* [Task statement]:
What is the number of lines below that include the string "this"? Provide that number alone.

* [Exercise material]:

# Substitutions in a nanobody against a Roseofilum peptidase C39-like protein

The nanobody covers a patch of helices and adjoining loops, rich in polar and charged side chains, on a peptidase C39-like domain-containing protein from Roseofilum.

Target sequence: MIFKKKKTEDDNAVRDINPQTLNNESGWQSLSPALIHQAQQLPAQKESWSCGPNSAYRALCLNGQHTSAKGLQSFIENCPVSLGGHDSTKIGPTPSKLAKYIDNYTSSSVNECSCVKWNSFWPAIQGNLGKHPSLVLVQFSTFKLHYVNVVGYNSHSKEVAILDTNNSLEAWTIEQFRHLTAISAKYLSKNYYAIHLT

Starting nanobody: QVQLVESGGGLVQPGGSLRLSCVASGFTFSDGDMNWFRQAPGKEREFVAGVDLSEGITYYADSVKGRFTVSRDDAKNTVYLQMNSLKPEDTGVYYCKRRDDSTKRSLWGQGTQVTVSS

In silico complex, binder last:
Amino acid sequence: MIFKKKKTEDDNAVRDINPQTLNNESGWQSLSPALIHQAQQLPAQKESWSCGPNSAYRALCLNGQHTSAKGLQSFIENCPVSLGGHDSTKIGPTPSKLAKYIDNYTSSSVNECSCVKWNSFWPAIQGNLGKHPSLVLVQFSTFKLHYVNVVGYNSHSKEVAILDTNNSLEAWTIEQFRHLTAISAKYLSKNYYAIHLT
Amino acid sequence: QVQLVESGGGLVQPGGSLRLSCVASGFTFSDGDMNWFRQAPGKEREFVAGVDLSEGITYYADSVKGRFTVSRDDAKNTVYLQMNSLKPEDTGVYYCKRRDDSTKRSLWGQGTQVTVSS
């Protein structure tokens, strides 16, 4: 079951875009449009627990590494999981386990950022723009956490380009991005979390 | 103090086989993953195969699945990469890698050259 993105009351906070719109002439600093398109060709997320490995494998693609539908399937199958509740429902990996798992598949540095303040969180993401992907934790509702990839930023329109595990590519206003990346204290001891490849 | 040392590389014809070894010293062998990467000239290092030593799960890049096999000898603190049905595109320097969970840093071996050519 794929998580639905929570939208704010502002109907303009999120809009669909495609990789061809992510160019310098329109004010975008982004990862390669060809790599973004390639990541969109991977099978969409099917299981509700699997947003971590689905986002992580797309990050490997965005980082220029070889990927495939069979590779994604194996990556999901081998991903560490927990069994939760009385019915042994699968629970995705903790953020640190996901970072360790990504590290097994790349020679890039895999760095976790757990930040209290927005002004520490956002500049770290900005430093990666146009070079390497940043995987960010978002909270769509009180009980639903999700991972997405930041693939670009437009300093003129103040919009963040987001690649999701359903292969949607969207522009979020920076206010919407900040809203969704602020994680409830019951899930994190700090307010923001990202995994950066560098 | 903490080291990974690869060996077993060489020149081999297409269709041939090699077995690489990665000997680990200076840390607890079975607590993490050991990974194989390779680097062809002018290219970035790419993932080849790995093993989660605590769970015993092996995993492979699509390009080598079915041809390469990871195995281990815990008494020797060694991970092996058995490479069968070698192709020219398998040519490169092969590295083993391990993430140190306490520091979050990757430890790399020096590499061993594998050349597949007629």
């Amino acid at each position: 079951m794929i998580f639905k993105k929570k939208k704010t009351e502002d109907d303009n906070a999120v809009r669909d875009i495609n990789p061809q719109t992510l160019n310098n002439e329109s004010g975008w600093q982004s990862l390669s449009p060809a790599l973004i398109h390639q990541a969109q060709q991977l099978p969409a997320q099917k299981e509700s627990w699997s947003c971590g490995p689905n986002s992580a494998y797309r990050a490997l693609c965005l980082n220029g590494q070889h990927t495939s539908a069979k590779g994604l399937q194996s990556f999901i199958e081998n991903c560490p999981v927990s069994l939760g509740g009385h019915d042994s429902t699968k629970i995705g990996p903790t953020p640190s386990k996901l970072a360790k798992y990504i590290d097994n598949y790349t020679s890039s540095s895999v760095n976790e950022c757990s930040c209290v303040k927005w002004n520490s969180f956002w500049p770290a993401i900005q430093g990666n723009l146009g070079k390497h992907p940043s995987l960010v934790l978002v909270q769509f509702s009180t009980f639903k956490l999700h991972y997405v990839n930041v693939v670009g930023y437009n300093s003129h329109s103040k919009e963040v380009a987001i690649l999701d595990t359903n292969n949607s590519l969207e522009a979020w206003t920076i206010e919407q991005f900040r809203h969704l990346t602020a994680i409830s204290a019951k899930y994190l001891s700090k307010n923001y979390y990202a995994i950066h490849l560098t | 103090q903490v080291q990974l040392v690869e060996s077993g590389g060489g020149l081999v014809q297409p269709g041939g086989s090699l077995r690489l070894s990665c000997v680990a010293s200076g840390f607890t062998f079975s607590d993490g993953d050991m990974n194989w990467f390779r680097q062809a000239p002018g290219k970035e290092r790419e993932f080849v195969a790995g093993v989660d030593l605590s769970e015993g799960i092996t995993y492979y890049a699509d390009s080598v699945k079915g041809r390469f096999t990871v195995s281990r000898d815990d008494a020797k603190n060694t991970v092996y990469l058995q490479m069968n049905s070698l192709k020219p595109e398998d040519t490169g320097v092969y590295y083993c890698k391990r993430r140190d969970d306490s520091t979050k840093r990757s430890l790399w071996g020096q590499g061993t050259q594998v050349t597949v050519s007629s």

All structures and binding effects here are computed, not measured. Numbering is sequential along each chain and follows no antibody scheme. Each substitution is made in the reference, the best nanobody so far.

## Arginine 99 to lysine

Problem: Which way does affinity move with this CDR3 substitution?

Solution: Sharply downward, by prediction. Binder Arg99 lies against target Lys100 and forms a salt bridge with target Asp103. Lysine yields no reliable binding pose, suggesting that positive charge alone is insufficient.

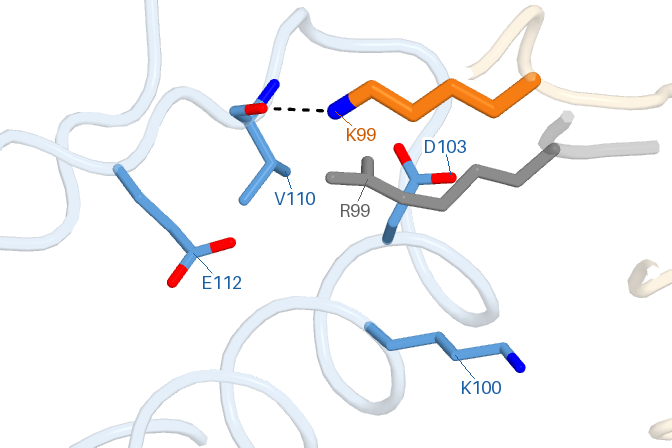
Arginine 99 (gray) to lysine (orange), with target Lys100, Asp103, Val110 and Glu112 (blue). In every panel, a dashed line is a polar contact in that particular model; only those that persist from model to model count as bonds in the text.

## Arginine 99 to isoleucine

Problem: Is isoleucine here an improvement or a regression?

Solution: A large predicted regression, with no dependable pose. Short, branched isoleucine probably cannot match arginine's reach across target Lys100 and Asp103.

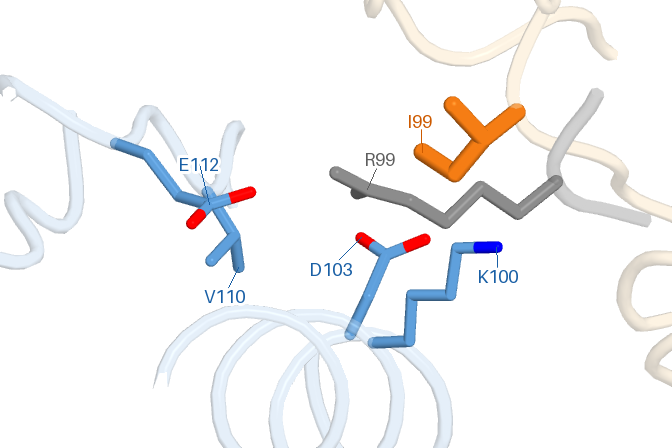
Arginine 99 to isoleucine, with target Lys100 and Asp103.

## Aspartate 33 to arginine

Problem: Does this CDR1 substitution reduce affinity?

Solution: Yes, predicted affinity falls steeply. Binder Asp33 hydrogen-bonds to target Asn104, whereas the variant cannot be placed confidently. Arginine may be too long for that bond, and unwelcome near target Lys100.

* [The answer]:
2